Participants and Methods:

Amyloid-positive participants from the Alzheimer’s Disease Neuroimaging Initiative (ADNI) GO/2/3 cohorts with relevant imaging data were included in analyses (n=160, observations=473). Imaging measures included a validated cortical thickness/hippocampal volume AD risk signature (weighted average of cortical thickness from 7 regions plus hippocampal volume) and bilateral cortical thickness in 34 regions of interest (ROIs). Linear mixed effects models tested whether each ROI moderated the relationship between markers of AD risk (AD risk signature, cerebrospinal fluid p-tau) and memory or executive functioning composite scores. Analyses controlled for age and AD signatures, in some cases, cerebrospinal fluid p-tau, to adjust for disease staging.

Results:

Cross-sectionally, among amyloid-positive individuals at a given level of risk, cortical thickness in 8 ROIs significantly moderated associations between the AD signature and executive function performance (ROIs: lateral occipital, inferior parietal, banks of superior temporal sulcus, isthmus cingulate, inferior and middle temporal, precuneus, posterior cingulate). Thicker cortex in these regions minimized the negative impact of thinner cortex in AD signature regions on executive function performance. No cross-sectional moderation effects were found for memory. We then created a resilience composite (average cortical thickness in the 8 ROIs) for use in longitudinal analyses. Higher baseline resilience composite scores (indicating higher cortical thickness in these regions) were associated with less decline in memory over time (p=0.029), independent of the effects of other markers of AD risk (AD signature, p-tau, age) on decline. Moreover, baseline resilience composite scores moderated the relationship between baseline p-tau and memory over time (p=0.005), such that higher baseline resilience composite scores weakened the negative longitudinal effects of p-tau, independent of the longitudinal effects of AD signatures and age.
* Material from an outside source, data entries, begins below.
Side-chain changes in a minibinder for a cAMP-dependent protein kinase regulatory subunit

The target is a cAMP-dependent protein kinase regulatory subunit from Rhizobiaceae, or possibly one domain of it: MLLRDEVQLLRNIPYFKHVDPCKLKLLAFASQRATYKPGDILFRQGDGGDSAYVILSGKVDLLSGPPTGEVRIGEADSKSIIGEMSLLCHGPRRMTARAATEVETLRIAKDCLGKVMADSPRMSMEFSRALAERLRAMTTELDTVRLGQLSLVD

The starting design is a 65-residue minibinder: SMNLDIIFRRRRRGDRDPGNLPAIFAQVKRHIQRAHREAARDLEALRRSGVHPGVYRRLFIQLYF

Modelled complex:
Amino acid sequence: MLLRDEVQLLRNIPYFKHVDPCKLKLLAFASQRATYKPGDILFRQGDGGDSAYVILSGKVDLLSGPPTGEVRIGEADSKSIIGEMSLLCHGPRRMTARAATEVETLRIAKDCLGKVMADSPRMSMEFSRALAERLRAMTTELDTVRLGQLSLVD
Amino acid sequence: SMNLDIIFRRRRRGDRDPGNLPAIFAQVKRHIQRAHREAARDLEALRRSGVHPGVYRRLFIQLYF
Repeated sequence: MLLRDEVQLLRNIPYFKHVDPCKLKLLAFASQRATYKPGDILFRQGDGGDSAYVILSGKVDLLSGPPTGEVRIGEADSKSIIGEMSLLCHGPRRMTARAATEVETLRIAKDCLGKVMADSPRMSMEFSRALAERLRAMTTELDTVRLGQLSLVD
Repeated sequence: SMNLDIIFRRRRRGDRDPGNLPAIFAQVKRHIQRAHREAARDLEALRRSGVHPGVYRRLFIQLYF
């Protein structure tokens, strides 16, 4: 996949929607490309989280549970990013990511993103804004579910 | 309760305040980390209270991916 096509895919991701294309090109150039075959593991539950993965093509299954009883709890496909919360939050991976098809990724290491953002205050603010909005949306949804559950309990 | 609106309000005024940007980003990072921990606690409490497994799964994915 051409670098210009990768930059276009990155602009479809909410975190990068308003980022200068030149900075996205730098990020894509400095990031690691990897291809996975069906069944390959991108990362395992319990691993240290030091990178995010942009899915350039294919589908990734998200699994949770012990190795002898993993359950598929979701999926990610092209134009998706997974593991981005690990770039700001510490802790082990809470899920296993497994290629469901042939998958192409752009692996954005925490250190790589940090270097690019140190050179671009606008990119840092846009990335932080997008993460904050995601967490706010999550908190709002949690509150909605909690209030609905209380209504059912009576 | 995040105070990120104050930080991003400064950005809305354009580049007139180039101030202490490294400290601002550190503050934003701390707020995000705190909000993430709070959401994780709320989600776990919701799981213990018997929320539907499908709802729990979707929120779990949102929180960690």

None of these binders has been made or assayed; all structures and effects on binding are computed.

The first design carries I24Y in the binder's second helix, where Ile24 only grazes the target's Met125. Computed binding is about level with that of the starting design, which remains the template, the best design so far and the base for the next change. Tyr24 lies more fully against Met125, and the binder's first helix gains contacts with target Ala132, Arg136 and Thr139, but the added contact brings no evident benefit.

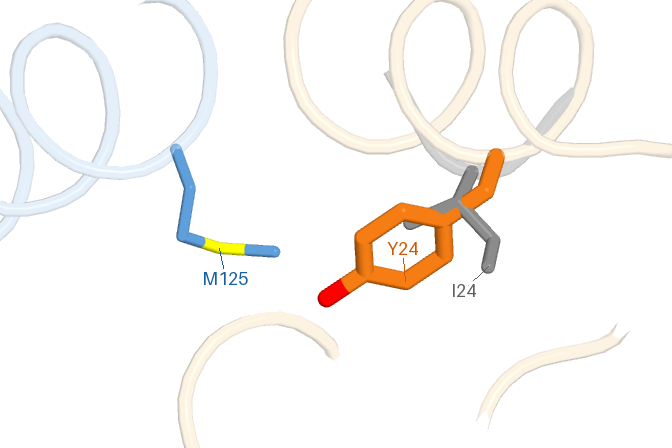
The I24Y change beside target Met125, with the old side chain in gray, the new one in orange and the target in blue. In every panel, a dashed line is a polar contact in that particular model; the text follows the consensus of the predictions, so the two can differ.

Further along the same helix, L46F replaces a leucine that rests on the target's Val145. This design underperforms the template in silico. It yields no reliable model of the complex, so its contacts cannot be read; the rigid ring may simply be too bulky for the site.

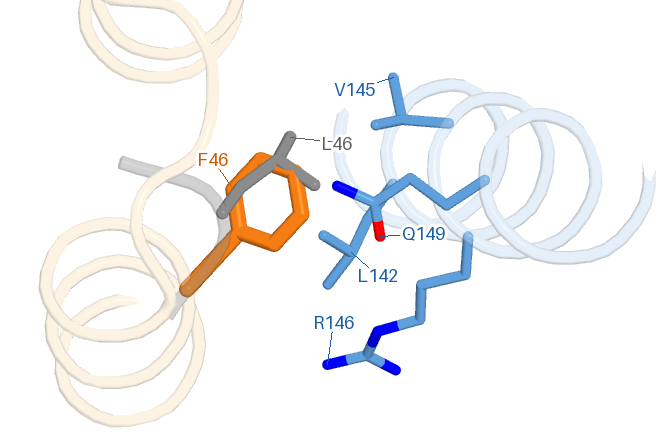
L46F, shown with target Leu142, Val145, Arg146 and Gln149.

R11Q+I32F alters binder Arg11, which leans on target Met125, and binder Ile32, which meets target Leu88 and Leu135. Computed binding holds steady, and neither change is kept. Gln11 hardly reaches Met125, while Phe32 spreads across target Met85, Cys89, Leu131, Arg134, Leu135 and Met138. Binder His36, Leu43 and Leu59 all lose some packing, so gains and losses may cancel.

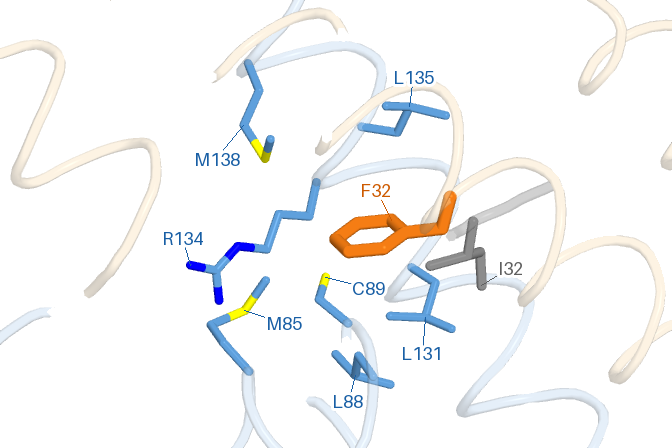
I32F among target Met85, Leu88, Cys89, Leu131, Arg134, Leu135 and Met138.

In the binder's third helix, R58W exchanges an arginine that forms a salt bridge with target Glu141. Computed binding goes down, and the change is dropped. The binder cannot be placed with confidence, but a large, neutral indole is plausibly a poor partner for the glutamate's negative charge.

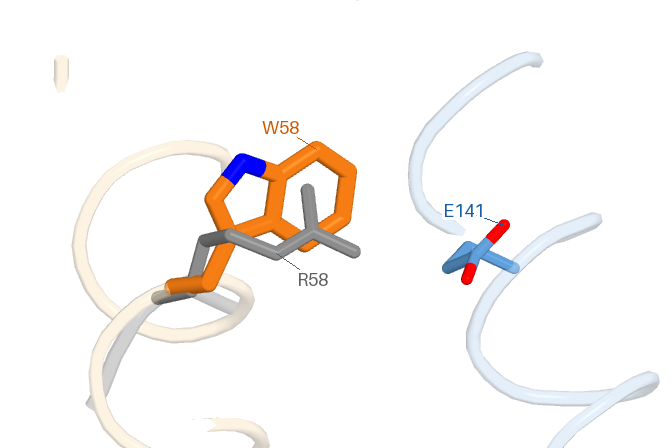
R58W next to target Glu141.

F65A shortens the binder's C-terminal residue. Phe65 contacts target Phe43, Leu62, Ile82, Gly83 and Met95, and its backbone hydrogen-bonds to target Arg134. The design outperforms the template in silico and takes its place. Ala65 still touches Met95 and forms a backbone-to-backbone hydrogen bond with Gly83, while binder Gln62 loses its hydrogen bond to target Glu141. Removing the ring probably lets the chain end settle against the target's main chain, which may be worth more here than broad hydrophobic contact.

No longitudinal effects were found for executive functioning as an outcome.

Conclusions:

We identified 8 brain regions that appear to confer cognitive resilience both cross-sectionally and longitudinally in the face of multiple indicators of AD pathology. Among individuals at elevated risk for AD dementia (amyloid-positive individuals), thicker cortex in resilience regions may allow individuals to maintain executive function performance despite thinner cortex in AD signature regions, predicted slower decline in memory over time, and weakened the negative effects of p-tau on memory over time. Preserved executive functioning associated with cortical thickness in these ROIs may enable compensation in subsequent memory performance over time. Collectively, these findings provide insight into possible mechanisms of cognitive resilience and individual variability in cognitive trajectories associated with AD.